*** Opening of Records for processing ***

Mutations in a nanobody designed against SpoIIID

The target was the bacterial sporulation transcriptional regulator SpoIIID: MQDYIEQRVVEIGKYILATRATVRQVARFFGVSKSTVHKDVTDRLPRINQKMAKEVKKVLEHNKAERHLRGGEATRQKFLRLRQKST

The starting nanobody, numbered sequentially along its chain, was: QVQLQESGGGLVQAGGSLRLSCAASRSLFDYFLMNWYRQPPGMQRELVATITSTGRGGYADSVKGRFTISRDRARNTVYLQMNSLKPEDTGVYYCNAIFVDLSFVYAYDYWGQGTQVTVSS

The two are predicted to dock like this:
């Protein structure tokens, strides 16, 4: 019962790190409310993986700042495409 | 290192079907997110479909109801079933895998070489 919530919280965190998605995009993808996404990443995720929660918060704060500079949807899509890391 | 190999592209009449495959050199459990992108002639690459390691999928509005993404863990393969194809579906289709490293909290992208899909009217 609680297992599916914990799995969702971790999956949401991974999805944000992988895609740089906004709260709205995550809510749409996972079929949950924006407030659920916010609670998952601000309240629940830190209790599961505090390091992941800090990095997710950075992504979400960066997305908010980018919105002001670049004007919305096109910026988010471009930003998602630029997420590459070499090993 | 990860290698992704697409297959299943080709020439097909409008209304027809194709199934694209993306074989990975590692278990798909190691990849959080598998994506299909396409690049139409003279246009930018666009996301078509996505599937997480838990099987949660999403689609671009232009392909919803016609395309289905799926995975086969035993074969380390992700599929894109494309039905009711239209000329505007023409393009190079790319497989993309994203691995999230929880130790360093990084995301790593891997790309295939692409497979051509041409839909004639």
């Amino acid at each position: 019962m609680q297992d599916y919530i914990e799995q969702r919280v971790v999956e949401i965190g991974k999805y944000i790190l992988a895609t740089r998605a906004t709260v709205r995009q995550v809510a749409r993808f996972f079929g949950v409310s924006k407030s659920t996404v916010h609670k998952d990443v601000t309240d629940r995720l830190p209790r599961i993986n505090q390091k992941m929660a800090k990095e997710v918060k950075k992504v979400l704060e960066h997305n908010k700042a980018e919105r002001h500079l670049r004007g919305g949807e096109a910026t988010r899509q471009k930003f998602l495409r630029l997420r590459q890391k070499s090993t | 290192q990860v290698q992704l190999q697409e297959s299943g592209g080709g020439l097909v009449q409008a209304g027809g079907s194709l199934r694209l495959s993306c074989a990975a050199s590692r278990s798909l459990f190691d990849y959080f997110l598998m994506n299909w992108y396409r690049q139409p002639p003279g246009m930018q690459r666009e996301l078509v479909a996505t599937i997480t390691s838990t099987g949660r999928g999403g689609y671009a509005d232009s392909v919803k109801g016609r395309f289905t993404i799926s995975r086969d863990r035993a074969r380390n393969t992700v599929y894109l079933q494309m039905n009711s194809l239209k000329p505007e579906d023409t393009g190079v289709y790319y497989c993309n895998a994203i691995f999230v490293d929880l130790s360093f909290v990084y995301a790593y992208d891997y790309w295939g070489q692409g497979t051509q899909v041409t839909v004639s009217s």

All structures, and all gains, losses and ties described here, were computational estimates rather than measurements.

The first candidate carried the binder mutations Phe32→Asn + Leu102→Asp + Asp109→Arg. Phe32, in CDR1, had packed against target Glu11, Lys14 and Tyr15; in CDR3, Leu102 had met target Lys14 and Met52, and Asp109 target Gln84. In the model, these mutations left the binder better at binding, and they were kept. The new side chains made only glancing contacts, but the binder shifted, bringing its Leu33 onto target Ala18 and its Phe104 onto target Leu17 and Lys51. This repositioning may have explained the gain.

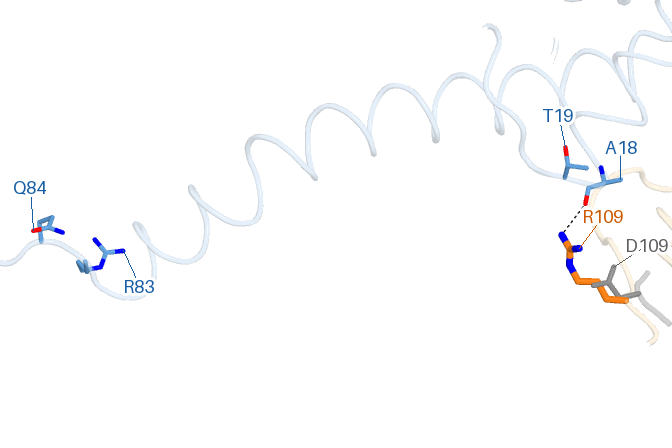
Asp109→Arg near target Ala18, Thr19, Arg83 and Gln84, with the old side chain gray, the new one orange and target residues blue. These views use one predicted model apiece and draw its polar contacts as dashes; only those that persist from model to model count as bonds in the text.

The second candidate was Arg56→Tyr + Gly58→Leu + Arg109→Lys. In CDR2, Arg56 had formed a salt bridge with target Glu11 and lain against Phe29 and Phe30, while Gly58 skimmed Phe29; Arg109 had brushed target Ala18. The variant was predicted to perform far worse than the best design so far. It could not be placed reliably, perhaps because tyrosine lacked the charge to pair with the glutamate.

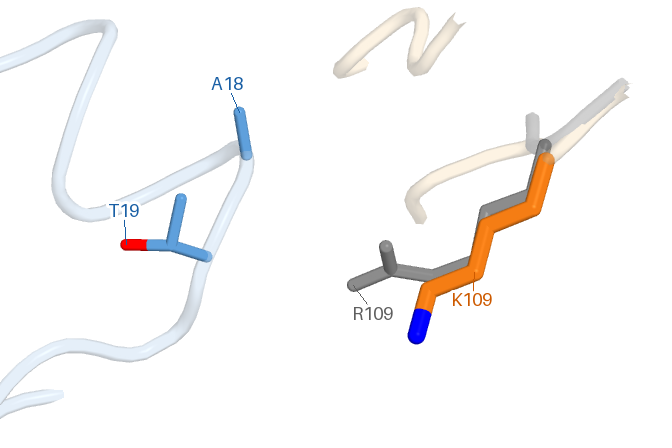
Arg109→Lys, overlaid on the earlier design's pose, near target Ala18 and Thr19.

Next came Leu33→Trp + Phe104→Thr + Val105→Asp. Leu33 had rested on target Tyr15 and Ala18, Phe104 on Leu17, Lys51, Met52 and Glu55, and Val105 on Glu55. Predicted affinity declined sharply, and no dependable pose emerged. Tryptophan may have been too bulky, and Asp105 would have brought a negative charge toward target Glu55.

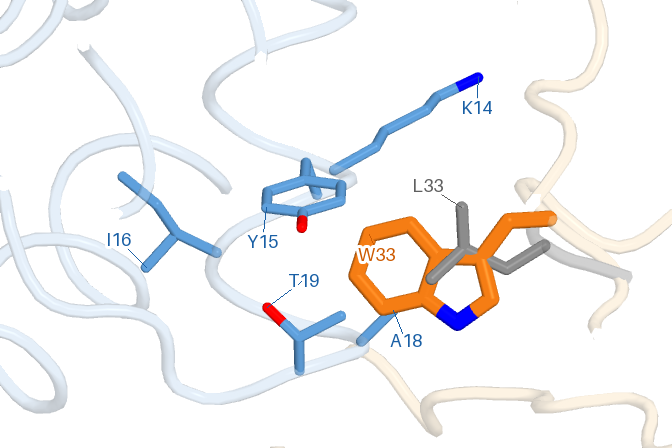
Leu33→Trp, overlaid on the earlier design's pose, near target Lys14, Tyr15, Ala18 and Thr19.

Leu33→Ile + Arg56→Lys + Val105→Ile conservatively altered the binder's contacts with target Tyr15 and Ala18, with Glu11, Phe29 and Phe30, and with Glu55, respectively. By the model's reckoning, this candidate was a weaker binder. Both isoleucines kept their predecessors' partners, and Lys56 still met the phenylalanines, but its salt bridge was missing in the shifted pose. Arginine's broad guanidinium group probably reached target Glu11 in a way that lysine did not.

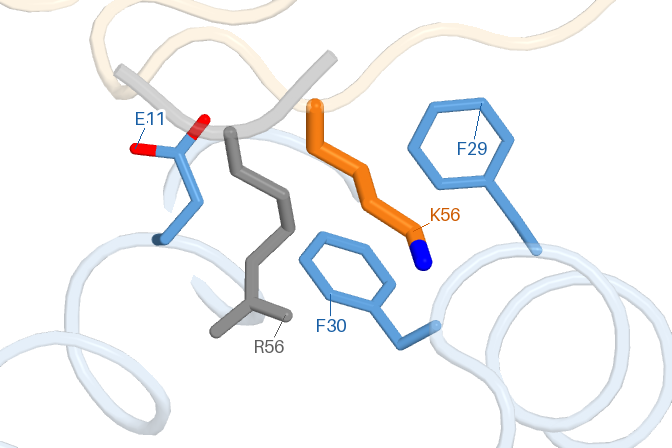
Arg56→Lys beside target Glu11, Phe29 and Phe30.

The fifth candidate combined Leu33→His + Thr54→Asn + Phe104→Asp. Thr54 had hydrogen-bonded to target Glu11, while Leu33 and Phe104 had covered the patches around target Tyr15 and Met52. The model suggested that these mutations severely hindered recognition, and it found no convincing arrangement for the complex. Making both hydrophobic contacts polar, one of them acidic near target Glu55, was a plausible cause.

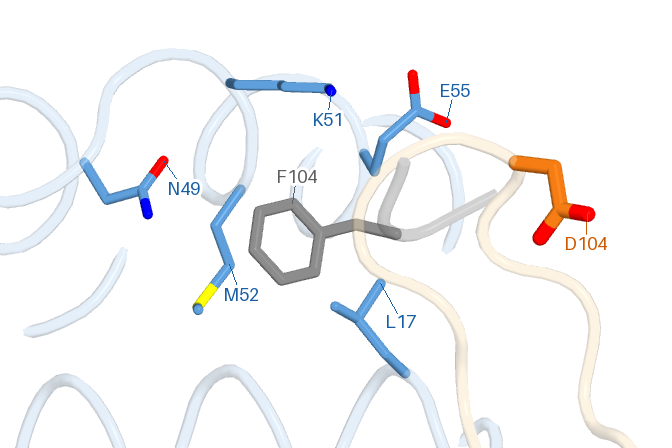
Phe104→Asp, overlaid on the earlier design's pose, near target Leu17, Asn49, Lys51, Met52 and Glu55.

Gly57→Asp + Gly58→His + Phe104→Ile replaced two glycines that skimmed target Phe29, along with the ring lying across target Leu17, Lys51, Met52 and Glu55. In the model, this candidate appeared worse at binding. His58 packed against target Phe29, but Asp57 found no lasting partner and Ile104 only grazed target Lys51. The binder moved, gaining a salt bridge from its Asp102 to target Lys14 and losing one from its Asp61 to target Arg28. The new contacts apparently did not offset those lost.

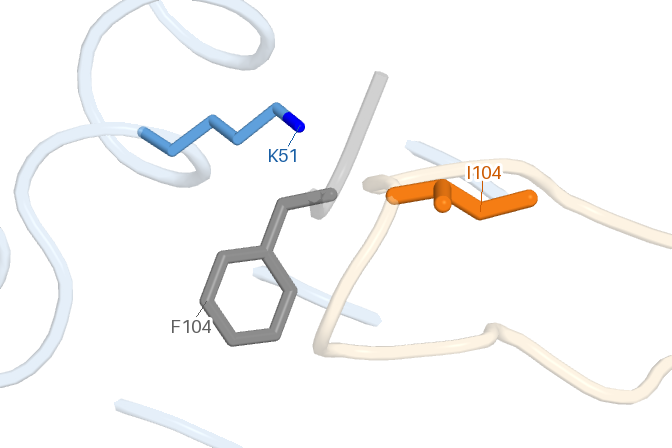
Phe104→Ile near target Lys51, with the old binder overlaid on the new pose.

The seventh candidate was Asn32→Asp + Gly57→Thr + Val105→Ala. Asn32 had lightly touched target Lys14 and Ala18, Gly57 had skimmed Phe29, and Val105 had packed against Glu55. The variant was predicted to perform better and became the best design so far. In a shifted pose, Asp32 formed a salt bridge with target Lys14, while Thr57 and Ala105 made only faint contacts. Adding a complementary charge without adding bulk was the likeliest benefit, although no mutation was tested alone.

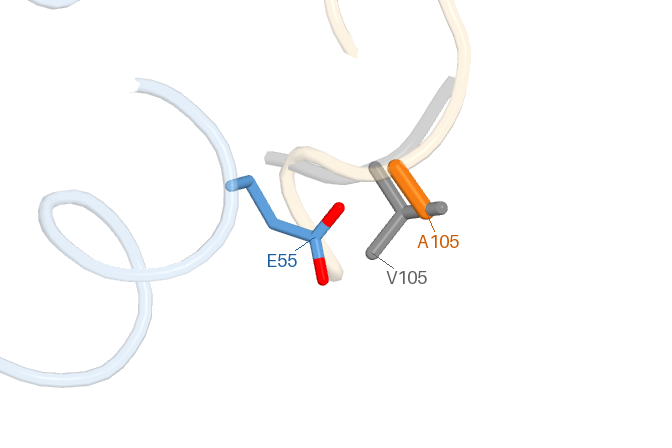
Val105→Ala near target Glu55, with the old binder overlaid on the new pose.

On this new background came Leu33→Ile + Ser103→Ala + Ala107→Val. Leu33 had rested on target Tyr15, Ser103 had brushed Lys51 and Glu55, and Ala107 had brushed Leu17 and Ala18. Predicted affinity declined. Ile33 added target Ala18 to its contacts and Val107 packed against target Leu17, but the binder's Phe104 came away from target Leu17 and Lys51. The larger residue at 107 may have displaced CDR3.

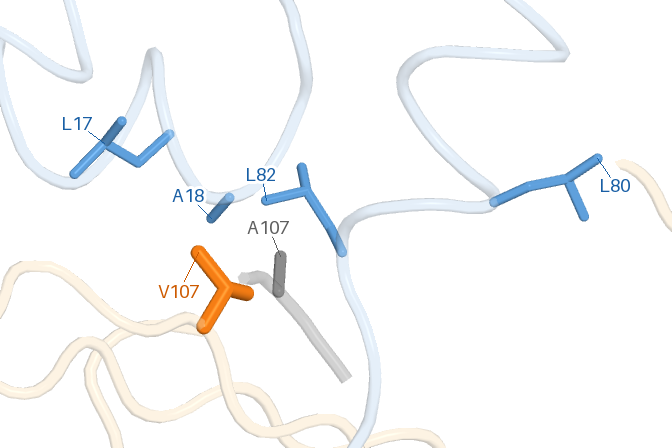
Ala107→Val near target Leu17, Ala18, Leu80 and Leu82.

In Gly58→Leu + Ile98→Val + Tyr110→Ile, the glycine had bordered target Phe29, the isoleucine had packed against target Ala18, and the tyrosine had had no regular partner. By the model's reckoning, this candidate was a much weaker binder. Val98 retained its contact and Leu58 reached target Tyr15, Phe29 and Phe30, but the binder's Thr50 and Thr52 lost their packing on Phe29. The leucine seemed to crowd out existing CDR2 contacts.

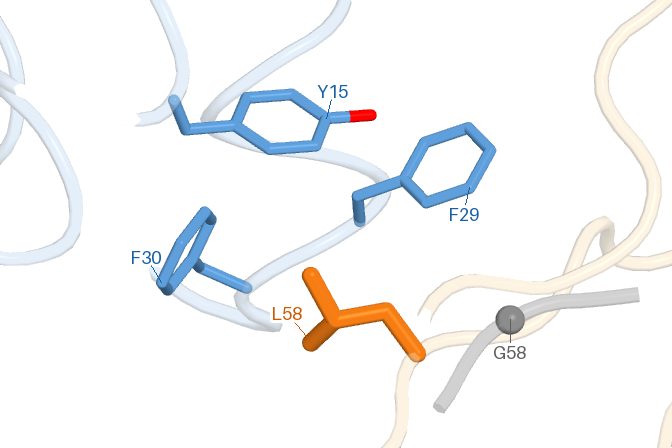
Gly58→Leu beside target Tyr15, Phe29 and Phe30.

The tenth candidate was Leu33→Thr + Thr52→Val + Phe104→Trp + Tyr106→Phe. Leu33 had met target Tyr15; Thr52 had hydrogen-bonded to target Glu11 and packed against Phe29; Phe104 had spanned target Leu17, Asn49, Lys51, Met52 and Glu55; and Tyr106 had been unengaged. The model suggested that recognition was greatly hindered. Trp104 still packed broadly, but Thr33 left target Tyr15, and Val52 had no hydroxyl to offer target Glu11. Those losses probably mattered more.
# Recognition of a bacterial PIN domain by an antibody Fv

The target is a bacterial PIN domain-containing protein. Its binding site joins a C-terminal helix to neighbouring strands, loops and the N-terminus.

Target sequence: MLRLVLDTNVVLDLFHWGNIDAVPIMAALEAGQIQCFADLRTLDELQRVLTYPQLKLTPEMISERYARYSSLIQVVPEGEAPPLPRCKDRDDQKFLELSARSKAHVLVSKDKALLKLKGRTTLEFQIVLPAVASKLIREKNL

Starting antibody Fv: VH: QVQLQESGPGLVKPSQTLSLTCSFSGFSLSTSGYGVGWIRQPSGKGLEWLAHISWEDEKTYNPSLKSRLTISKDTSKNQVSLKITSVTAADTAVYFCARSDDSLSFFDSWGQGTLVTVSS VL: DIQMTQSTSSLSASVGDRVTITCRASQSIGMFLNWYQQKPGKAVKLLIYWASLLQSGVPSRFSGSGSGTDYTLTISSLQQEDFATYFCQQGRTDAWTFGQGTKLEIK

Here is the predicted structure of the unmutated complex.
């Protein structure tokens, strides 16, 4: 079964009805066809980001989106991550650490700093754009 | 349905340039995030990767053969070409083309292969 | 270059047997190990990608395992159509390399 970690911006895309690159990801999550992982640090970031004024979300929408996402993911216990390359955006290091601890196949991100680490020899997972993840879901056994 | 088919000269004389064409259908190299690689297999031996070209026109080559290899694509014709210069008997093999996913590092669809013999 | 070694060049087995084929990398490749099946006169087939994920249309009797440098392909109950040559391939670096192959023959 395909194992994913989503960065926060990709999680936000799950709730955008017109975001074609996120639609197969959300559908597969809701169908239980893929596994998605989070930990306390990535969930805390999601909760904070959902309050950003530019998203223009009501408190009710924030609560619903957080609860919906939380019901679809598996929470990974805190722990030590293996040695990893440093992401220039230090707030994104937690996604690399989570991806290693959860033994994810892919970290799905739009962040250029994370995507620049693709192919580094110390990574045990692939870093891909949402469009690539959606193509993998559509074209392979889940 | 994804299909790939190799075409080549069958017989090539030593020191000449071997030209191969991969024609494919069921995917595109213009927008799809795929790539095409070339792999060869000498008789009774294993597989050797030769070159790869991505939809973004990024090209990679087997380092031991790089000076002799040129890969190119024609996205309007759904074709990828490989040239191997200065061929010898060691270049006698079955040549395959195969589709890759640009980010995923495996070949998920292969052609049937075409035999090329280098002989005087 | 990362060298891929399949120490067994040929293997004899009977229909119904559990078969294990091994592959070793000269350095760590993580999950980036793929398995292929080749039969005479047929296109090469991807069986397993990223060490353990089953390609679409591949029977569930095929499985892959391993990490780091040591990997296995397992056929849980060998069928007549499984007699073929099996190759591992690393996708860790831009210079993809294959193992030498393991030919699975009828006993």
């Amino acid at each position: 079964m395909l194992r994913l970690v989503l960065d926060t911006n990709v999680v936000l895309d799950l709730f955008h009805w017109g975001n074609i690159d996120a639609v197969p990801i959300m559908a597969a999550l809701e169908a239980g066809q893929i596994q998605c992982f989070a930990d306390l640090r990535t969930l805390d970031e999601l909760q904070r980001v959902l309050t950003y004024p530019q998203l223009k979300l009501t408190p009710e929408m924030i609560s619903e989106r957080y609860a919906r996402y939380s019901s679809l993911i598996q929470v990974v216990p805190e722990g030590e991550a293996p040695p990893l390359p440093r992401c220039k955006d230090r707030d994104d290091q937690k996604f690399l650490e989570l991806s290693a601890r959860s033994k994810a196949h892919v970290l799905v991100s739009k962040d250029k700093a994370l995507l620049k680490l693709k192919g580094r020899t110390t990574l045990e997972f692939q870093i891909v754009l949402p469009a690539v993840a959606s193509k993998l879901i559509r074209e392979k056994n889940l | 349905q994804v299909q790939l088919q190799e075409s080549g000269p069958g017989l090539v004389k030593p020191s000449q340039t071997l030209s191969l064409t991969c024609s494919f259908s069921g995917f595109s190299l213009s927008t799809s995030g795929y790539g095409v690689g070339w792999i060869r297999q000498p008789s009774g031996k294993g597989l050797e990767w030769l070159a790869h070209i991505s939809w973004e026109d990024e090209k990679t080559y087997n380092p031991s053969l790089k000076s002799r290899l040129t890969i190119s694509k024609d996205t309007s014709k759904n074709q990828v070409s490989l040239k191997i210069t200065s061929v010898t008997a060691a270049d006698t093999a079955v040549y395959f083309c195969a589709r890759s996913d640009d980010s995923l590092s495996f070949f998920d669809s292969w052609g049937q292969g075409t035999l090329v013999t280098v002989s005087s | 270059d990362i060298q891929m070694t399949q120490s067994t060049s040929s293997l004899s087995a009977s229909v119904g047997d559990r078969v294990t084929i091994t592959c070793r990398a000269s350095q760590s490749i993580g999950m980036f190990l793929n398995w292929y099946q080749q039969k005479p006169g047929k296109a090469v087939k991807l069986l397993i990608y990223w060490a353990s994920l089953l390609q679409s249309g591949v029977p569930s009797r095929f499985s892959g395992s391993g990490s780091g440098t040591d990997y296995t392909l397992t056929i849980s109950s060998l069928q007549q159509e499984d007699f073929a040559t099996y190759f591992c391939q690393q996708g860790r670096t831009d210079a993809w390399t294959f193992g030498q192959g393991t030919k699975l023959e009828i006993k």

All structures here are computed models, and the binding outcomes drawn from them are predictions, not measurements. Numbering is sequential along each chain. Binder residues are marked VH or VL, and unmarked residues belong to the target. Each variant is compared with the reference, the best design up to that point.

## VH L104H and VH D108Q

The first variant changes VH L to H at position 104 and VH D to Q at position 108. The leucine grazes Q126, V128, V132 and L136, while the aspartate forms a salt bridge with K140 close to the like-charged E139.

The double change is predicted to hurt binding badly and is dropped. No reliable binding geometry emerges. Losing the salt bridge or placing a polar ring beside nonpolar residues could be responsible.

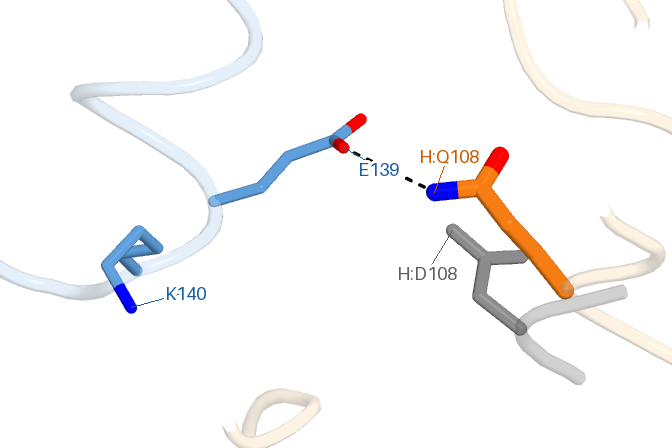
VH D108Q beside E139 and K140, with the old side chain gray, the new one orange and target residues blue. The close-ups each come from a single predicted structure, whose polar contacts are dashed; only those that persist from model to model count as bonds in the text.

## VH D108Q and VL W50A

*** Close of Records for processing ***

**What you should do**
Copy exactly the lines of the entries above from the one containing "On this new" through the one containing "The tenth candidate". Both end lines count; pictures do not.

**Answer box**
On this new background came Leu33→Ile + Ser103→Ala + Ala107→Val. Leu33 had rested on target Tyr15, Ser103 had brushed Lys51 and Glu55, and Ala107 had brushed Leu17 and Ala18. Predicted affinity declined. Ile33 added target Ala18 to its contacts and Val107 packed against target Leu17, but the binder's Phe104 came away from target Leu17 and Lys51. The larger residue at 107 may have displaced CDR3.

Ala107→Val near target Leu17, Ala18, Leu80 and Leu82.

In Gly58→Leu + Ile98→Val + Tyr110→Ile, the glycine had bordered target Phe29, the isoleucine had packed against target Ala18, and the tyrosine had had no regular partner. By the model's reckoning, this candidate was a much weaker binder. Val98 retained its contact and Leu58 reached target Tyr15, Phe29 and Phe30, but the binder's Thr50 and Thr52 lost their packing on Phe29. The leucine seemed to crowd out existing CDR2 contacts.

Gly58→Leu beside target Tyr15, Phe29 and Phe30.

The tenth candidate was Leu33→Thr + Thr52→Val + Phe104→Trp + Tyr106→Phe. Leu33 had met target Tyr15; Thr52 had hydrogen-bonded to target Glu11 and packed against Phe29; Phe104 had spanned target Leu17, Asn49, Lys51, Met52 and Glu55; and Tyr106 had been unengaged. The model suggested that recognition was greatly hindered. Trp104 still packed broadly, but Thr33 left target Tyr15, and Val52 had no hydroxyl to offer target Glu11. Those losses probably mattered more.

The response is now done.